**THE DATA**

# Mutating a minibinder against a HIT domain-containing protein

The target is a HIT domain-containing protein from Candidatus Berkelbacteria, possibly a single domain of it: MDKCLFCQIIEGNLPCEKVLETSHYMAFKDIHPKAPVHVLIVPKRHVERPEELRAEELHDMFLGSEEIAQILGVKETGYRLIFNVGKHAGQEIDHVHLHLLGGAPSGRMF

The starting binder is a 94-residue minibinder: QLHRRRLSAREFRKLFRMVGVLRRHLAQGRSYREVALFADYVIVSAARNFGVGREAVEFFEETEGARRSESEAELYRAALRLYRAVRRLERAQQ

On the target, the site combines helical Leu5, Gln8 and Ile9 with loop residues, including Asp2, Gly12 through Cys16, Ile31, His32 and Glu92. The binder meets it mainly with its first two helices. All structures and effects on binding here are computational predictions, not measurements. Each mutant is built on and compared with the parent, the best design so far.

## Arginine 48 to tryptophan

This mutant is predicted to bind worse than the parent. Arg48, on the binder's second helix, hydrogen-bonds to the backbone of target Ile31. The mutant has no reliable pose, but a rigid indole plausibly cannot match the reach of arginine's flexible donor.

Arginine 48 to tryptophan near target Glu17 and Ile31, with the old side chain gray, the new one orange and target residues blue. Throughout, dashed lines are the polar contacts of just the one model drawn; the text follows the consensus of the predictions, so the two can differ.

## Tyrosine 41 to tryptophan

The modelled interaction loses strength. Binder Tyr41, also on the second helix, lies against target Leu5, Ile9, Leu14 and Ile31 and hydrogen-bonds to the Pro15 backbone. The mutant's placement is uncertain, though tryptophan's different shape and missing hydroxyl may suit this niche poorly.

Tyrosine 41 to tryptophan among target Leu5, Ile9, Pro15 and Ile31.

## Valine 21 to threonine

**EXERCISE BRIEF**
Check each line of the listing above. Copy it if it holds the string "backbone".

**ANSWER TO THE PROBLEM**
This mutant is predicted to bind worse than the parent. Arg48, on the binder's second helix, hydrogen-bonds to the backbone of target Ile31. The mutant has no reliable pose, but a rigid indole plausibly cannot match the reach of arginine's flexible donor.
The modelled interaction loses strength. Binder Tyr41, also on the second helix, lies against target Leu5, Ile9, Leu14 and Ile31 and hydrogen-bonds to the Pro15 backbone. The mutant's placement is uncertain, though tryptophan's different shape and missing hydroxyl may suit this niche poorly.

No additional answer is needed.